A Sumer, au début du IIè millénaire, si les femmes bénéficiaient d’une certaine autonomie, leur situation se dégrade sous la pression masculine. Le panthéon des dieux illustre d’ailleurs cette sorte de déclassement ; les déesses féminines se trouvent reléguées au second plan, ou au plan d’ « épouse de », à l’exception d’Ishtar et de Gula (pour les malades).

Ishtar était présente partout au Moyen-Orient sous les noms d’Innana (Sumer), Istar (Babylonie, Assyrie), Shaushka (mond
e hittite et hurrite), Astarté (Phénicie) ou Ashera (Israël et Juda).

Au milieu du IIè, malgré un sévère raidissement des conditions économiques de leur survie, les femmes du nord assyrien et de l’ouest conservent une certaine autonomie ainsi que des droits légaux dans le domaine de l’autorité parentale, l’accès à l’héritage des biens immobiliers, le culte des ancêtres.

Bien plus tard, à l’époque néo-assyrienne (VIIIè), la Maison de la Reine assyrienne abritent des femmes au pouvoir économique considérable : la reine et la shakintu (administratrice royale) dirigent certaines parties du palais.

Dans la Babylonie du 1ermillénaire, les archives (nombreuses) montrent que les femmes des notables géraient toujours l’économie du foyer aidées de tout le groupe féminin, domestiques, enfants etc… et se chargeaient de la toilette, de l’habillement, de la nourriture, des enfants et des personnes âgées avec toute l’autorité de la « maîtresse de maison ».

Dans les classes moins riches, les femmes travaillaient comme main d’œuvre. Les femmes restées célibataires pouvaient être rattachées au temple tout en jouissant d’une certaine autonomie.

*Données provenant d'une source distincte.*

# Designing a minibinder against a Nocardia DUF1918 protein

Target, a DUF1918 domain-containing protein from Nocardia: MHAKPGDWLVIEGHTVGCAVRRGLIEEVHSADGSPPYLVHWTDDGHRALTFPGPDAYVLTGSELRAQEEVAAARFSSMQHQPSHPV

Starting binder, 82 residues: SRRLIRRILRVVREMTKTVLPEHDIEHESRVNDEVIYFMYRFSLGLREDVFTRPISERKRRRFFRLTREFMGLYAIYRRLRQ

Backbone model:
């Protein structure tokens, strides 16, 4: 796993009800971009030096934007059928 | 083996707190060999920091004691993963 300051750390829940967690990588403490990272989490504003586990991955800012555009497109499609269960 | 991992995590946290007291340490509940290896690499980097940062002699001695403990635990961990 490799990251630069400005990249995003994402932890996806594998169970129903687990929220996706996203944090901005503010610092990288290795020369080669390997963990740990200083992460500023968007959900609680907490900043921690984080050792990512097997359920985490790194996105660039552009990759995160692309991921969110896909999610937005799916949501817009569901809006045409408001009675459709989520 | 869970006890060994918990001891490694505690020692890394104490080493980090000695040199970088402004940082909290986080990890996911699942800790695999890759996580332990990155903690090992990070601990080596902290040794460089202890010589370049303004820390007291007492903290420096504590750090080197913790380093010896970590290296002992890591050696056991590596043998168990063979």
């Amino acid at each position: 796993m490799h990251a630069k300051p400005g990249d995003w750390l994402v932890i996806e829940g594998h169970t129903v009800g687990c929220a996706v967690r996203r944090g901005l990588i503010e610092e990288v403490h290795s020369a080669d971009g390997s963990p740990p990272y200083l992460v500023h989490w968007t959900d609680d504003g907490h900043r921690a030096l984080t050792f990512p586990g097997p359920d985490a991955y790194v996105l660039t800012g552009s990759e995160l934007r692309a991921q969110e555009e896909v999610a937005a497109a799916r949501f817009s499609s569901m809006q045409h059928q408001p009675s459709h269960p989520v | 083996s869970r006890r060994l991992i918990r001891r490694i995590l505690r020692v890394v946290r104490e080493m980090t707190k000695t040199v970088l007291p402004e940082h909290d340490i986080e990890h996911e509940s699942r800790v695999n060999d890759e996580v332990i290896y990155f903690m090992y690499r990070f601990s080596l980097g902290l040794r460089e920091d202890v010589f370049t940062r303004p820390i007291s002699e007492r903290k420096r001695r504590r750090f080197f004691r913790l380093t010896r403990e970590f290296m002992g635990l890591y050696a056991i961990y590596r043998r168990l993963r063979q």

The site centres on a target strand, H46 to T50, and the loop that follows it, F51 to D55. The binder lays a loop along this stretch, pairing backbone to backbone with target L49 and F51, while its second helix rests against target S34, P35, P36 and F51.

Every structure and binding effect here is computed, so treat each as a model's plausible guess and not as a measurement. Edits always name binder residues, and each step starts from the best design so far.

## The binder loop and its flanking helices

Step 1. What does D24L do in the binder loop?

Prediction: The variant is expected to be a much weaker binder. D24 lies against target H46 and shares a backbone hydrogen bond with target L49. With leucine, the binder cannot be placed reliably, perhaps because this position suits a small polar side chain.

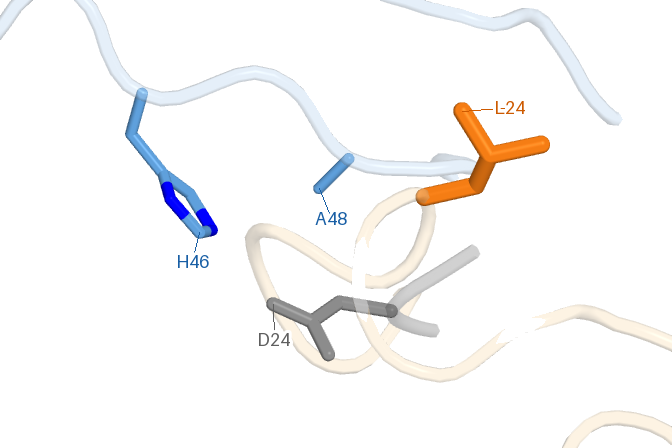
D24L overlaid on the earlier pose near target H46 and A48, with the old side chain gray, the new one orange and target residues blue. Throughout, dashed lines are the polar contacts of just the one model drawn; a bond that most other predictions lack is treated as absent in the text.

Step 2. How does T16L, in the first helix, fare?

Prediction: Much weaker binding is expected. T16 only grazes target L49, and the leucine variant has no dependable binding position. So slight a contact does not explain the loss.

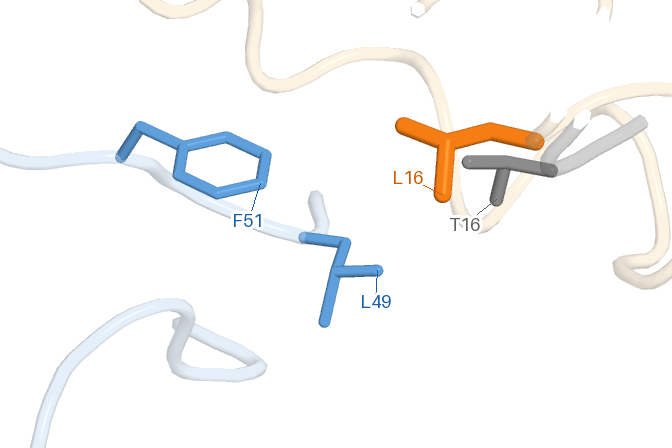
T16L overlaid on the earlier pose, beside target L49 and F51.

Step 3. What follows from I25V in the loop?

Finalement, avoir le pouvoir sur la maisonnée, gérer comme maîtresse de maison une aussi grande organisation relevait d’une grande responsabilité. Sans parler de la population féminine des palais (cf Nele Ziegler, Le Harem de Zimri-Lim, Florilegium Marianum IV, Paris, 1999) légèrement privilégiée, dans les maisons riches, à l’instar des maisons romaines, on  compte des esclaves, des enfants, la famille plus ou moins éloignée, les « obligés » ou clients… parasites qui, ne sachant se nourrir de son propre travail et préférant l’oisiveté venaient réclamer son dû.

Le mariage était arrangé… les femmes mourraient souvent jeunes en couche. On ne considérait les enfants que passés 7 ans. Malgré tout, celles qui survivent puis se retrouvent veuves ont intérêt à avoir fait des enfants : les fils sont chargés des soins de leur parent, et notamment de leur mère car cette dernière n’hérite pas de son mari… sans doute une précaution du gars pour ne pas se voir empoisonné, vieux et moche, par une fringante jeunette qui le prendrait en abhorration et rêverait d’indépendance. Dans d’autres pays, on brûle les veuves… c’est le rite du Sati.

Les hommes se méfient des femmes, reines du foyer.

Dans le Dialogue du Pessimiste, fin du IIè millénaire, on lit : « Ne tombe pas amoureux, ô mon maître, ne tombe pas amoureux ! La femme est un vrai puits, une citerne, une fosse, la femme est une dague de fer affilée, qui coupe la gorge de l’homme ! »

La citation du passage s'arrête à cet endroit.